━━ Input data
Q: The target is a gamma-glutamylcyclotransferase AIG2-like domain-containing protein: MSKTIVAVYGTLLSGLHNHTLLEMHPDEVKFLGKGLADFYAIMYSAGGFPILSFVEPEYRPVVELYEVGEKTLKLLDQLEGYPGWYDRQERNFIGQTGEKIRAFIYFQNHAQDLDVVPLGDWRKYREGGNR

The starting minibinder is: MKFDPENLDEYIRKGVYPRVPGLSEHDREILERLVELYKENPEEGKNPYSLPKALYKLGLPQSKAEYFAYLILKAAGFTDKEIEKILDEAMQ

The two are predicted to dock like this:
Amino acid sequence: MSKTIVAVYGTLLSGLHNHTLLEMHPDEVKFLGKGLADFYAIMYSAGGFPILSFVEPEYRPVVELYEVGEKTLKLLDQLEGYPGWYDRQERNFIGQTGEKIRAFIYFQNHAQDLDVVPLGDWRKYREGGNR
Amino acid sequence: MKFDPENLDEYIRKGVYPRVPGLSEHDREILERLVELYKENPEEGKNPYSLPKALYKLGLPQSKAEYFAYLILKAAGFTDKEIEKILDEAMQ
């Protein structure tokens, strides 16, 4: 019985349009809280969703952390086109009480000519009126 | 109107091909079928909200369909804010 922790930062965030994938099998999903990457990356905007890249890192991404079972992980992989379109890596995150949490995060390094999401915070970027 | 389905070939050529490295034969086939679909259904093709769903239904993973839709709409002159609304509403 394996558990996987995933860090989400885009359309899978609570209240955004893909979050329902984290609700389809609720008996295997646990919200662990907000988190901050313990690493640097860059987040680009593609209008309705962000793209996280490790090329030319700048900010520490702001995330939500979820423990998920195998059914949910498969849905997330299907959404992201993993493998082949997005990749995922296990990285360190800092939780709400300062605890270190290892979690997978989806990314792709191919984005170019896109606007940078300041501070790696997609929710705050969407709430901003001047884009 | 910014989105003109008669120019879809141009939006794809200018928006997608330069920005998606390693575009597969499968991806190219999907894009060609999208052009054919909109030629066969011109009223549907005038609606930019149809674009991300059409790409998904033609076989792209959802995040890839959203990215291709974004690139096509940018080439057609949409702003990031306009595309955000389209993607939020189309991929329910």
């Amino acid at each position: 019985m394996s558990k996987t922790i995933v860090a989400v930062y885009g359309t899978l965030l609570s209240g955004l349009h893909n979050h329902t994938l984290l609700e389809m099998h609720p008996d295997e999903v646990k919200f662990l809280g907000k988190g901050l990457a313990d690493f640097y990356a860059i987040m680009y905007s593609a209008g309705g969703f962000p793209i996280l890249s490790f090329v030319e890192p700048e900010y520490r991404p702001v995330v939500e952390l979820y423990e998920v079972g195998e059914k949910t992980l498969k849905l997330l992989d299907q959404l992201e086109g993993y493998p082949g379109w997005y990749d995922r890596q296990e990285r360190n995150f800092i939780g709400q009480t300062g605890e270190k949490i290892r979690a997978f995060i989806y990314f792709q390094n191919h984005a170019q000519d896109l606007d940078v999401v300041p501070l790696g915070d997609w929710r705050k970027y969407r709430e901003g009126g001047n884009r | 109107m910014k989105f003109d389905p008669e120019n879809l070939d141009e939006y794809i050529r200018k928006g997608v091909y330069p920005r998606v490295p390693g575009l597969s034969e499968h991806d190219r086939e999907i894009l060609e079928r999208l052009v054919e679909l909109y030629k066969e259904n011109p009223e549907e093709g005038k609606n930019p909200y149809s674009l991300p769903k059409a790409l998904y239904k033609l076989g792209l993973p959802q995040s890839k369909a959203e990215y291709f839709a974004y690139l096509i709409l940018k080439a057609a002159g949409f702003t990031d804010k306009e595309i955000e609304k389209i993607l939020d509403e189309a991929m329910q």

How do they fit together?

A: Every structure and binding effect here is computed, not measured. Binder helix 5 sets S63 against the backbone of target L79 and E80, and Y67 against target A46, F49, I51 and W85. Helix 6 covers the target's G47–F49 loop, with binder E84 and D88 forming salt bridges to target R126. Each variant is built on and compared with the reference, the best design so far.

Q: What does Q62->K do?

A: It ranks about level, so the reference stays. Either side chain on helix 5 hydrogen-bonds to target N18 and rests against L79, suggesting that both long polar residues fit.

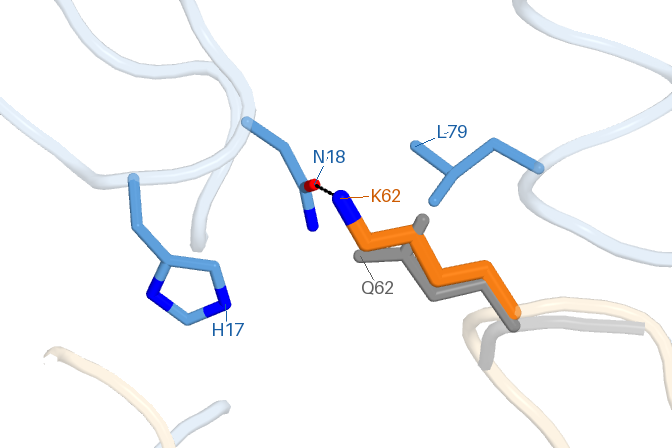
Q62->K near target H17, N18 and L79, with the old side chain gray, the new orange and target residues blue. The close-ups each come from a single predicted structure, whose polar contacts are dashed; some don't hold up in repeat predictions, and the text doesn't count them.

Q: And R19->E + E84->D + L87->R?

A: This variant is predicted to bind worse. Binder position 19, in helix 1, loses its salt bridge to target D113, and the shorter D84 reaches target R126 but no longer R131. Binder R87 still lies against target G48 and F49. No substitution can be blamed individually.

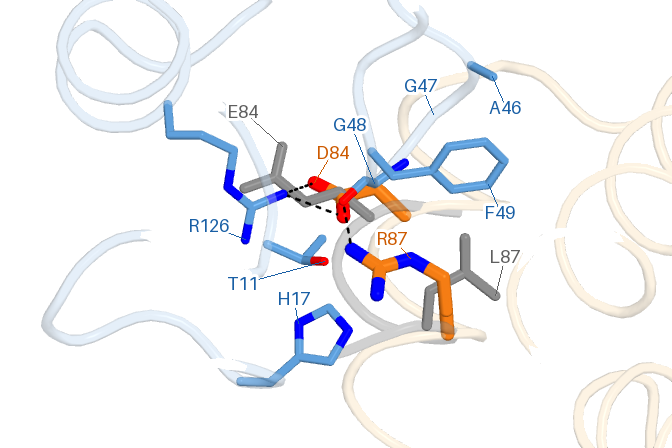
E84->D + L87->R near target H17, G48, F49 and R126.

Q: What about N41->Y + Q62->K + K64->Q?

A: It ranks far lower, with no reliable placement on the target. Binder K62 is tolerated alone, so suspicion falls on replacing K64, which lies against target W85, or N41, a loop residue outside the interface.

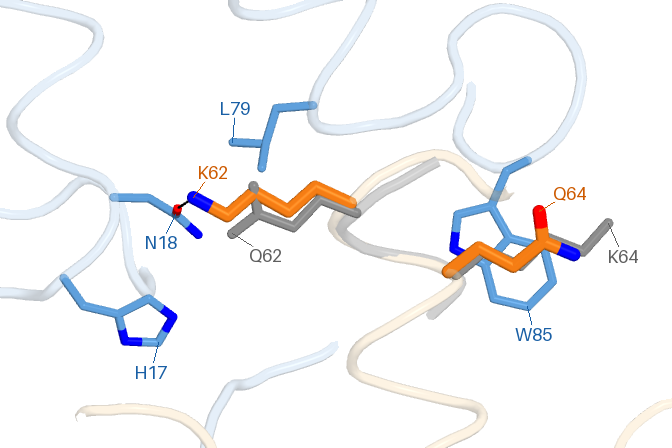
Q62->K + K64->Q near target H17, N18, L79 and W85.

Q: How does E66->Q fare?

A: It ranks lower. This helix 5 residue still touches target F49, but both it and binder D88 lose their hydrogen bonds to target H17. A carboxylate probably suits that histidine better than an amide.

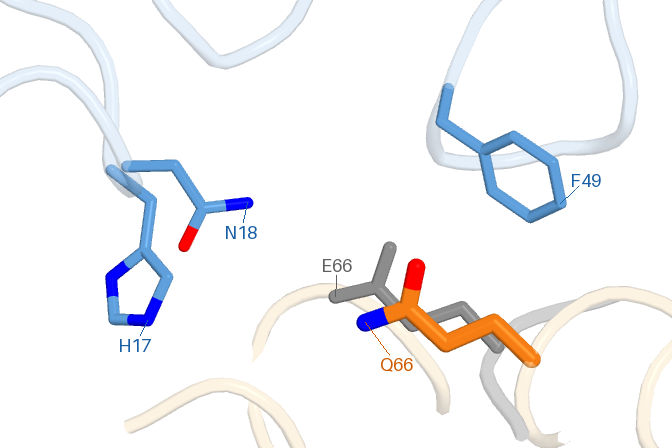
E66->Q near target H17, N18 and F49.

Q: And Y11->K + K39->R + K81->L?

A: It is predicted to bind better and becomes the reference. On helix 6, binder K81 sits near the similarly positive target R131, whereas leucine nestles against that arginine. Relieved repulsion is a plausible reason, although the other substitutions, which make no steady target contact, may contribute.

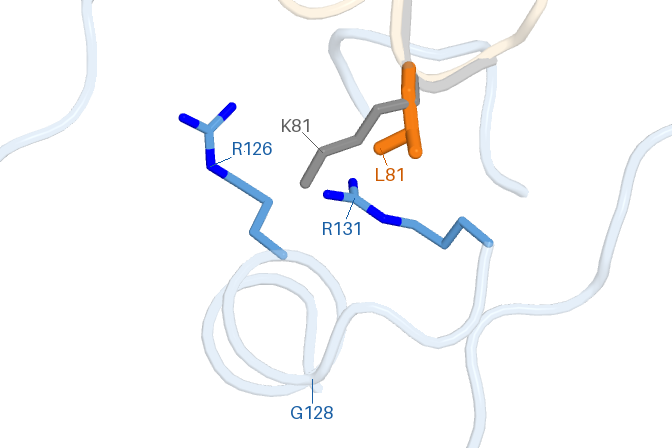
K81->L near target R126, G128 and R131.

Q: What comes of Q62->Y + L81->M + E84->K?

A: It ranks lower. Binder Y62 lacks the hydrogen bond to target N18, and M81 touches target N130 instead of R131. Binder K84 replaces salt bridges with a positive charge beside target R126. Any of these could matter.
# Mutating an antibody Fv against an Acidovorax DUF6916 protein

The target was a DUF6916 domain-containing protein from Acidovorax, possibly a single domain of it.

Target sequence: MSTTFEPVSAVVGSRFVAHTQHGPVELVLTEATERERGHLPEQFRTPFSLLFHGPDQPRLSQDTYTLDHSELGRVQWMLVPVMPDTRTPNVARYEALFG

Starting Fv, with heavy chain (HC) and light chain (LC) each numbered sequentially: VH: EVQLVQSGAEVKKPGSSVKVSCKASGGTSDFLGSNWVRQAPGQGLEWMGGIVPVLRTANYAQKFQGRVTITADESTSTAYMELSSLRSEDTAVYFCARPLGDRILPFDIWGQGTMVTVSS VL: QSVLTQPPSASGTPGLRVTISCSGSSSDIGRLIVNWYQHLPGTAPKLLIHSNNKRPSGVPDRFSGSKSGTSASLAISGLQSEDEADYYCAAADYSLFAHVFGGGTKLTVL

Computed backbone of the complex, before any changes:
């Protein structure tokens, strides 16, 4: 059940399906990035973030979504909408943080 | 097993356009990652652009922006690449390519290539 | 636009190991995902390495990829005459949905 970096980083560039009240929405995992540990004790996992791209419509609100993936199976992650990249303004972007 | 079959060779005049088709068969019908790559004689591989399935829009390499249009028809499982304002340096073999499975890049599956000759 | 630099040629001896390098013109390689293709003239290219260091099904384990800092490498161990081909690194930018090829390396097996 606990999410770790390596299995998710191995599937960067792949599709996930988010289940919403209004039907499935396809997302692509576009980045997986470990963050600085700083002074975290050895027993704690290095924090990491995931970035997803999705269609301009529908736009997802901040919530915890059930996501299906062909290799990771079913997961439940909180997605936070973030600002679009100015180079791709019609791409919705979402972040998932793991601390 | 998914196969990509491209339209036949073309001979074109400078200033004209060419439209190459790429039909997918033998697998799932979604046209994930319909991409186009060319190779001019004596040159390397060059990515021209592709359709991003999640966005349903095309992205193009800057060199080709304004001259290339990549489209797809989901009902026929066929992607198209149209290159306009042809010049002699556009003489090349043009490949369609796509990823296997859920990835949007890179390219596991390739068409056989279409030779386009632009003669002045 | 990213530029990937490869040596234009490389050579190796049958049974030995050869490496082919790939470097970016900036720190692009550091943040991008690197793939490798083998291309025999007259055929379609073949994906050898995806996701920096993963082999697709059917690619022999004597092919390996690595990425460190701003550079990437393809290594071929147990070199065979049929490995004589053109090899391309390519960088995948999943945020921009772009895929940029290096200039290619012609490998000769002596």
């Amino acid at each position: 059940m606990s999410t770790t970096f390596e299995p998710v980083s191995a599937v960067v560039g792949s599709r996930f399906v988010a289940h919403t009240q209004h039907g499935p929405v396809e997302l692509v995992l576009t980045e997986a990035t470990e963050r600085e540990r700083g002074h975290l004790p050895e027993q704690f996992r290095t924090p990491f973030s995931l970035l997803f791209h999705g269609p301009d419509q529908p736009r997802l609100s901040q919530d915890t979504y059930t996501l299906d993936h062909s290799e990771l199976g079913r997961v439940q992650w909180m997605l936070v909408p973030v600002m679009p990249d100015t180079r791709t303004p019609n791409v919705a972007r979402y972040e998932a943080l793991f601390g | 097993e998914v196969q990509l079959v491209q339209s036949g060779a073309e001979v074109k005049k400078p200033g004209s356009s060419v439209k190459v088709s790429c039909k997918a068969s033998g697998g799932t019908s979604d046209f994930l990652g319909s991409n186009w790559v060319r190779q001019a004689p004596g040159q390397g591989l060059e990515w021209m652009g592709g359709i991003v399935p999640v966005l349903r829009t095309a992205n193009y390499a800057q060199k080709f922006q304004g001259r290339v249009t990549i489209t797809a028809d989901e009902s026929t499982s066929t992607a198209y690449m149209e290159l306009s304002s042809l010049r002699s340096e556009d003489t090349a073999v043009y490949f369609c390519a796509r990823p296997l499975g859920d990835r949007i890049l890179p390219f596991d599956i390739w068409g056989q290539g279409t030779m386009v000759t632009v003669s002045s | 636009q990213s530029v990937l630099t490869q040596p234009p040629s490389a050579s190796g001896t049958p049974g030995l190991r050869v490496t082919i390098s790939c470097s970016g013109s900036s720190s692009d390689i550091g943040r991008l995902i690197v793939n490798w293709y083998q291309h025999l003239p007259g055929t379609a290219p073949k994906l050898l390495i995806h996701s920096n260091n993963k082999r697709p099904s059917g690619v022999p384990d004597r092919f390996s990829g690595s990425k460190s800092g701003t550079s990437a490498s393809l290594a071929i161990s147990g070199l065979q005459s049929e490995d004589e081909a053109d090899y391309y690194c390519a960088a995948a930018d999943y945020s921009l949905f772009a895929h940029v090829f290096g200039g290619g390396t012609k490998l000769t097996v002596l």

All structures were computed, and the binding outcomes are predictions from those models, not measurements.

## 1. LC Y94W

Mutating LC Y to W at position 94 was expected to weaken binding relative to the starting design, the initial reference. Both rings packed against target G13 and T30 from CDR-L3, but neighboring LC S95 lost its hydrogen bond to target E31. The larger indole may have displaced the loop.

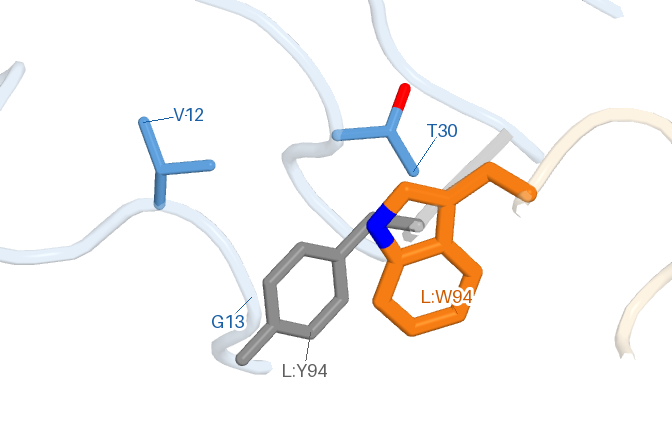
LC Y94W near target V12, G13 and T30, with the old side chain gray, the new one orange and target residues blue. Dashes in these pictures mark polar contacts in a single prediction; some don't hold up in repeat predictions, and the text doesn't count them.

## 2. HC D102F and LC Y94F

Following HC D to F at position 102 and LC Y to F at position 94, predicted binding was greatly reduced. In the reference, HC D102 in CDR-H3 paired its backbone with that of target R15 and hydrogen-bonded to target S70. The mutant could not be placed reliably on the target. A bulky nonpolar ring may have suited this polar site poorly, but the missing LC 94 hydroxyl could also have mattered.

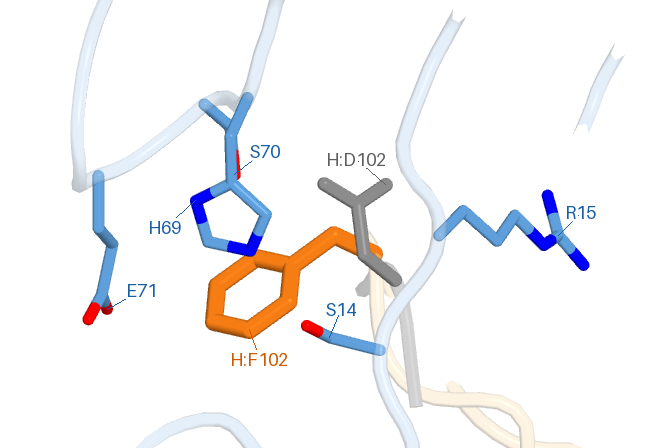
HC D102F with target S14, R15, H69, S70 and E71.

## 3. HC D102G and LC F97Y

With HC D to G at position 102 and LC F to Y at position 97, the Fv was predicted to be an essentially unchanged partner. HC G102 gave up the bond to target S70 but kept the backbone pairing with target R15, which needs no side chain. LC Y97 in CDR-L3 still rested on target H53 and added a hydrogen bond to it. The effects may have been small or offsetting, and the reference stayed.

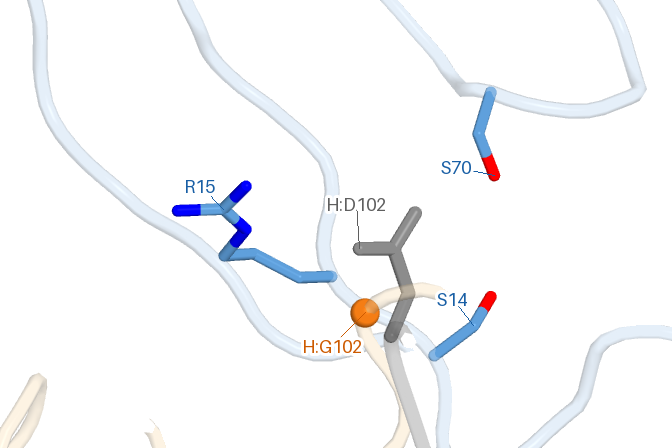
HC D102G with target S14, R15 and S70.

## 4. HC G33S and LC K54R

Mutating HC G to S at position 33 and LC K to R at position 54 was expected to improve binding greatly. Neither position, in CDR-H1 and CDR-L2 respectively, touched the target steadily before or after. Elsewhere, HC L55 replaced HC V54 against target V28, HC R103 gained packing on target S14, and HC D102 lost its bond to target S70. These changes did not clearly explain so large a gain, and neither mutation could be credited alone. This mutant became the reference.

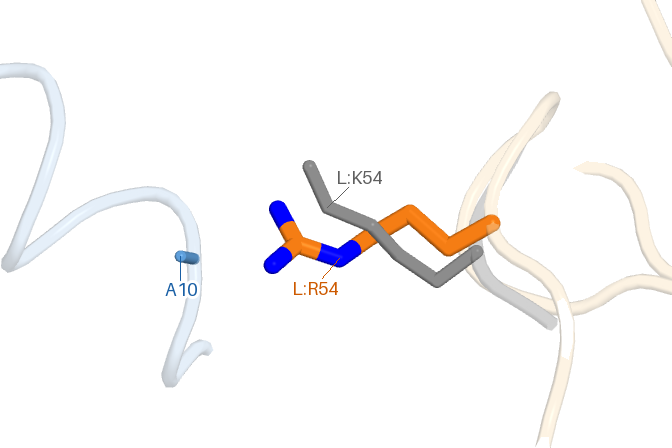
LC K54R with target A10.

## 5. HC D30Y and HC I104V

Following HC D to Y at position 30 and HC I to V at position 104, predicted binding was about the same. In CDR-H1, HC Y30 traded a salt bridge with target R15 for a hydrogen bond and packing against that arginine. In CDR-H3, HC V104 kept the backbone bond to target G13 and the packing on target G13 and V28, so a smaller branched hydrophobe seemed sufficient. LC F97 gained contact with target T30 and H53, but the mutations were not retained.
━━━━
Your instructions:
In the records above, find each line with the word "doesn" and copy it out.

Response:
Q62->K near target H17, N18 and L79, with the old side chain gray, the new orange and target residues blue. The close-ups each come from a single predicted structure, whose polar contacts are dashed; some don't hold up in repeat predictions, and the text doesn't count them.
LC Y94W near target V12, G13 and T30, with the old side chain gray, the new one orange and target residues blue. Dashes in these pictures mark polar contacts in a single prediction; some don't hold up in repeat predictions, and the text doesn't count them.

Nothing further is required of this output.